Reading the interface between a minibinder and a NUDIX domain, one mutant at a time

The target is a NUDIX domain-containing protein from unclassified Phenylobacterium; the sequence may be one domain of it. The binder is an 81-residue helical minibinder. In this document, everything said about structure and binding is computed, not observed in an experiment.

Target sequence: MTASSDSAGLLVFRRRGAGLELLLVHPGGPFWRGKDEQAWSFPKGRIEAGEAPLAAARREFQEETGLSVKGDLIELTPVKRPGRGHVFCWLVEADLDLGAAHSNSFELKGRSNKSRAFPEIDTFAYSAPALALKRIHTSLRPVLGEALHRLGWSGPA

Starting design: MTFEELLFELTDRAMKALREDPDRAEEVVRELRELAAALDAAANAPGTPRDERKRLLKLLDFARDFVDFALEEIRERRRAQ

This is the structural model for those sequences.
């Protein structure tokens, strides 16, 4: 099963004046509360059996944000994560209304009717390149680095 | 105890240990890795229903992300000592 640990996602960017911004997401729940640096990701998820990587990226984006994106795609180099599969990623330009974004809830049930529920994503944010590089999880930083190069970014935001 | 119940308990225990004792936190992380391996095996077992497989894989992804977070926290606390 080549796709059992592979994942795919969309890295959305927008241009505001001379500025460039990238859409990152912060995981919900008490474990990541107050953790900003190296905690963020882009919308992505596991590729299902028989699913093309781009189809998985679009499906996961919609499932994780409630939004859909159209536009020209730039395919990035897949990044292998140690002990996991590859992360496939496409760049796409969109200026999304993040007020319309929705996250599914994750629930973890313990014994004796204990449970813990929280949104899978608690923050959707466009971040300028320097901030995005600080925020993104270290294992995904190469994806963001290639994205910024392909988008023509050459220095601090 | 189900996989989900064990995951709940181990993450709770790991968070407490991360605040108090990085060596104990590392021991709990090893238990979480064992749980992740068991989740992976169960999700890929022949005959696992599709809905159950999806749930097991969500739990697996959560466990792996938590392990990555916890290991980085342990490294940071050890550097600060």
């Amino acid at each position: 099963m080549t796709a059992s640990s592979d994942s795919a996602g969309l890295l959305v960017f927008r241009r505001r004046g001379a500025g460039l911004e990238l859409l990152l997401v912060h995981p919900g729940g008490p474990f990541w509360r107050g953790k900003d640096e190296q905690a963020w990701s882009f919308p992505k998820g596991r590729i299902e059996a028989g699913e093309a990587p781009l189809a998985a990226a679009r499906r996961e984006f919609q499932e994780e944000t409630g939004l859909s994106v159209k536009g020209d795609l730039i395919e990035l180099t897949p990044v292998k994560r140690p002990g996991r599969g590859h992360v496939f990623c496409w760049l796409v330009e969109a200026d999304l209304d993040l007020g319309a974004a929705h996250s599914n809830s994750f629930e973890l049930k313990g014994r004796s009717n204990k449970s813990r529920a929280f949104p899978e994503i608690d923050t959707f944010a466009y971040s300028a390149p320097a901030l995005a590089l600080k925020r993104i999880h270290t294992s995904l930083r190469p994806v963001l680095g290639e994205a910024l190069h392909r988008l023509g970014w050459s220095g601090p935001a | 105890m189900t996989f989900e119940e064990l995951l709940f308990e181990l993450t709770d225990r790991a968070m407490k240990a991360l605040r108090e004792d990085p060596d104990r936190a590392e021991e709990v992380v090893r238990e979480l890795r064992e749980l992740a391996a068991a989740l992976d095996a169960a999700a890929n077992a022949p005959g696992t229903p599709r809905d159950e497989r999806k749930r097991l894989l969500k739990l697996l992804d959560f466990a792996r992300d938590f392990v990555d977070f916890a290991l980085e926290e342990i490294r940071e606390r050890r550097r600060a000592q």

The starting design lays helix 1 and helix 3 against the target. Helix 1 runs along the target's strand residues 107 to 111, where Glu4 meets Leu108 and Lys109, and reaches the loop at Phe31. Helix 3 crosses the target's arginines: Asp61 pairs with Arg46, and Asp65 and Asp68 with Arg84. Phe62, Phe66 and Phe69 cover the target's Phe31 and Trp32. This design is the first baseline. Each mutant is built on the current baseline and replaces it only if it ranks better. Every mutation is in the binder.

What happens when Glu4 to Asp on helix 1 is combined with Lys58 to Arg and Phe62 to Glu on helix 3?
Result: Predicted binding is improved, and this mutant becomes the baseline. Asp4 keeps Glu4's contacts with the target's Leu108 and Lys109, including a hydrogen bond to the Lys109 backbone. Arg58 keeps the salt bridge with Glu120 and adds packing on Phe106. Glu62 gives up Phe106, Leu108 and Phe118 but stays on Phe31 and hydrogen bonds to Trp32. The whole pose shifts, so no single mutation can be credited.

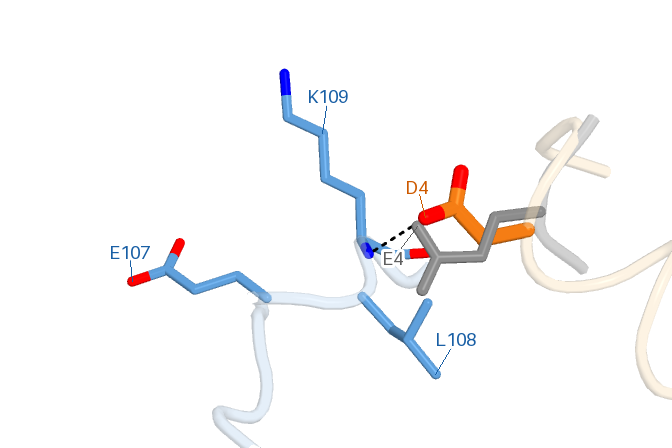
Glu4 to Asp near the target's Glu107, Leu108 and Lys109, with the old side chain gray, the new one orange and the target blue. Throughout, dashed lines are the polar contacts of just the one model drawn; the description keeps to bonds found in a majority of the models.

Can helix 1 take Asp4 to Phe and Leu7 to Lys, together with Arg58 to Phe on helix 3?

# # #

* **TASK ITEM**
Lines containing the word "bonds" must be found in the data above and copied.

* **SOLUTION**
Result: Predicted binding is improved, and this mutant becomes the baseline. Asp4 keeps Glu4's contacts with the target's Leu108 and Lys109, including a hydrogen bond to the Lys109 backbone. Arg58 keeps the salt bridge with Glu120 and adds packing on Phe106. Glu62 gives up Phe106, Leu108 and Phe118 but stays on Phe31 and hydrogen bonds to Trp32. The whole pose shifts, so no single mutation can be credited.
Glu4 to Asp near the target's Glu107, Leu108 and Lys109, with the old side chain gray, the new one orange and the target blue. Throughout, dashed lines are the polar contacts of just the one model drawn; the description keeps to bonds found in a majority of the models.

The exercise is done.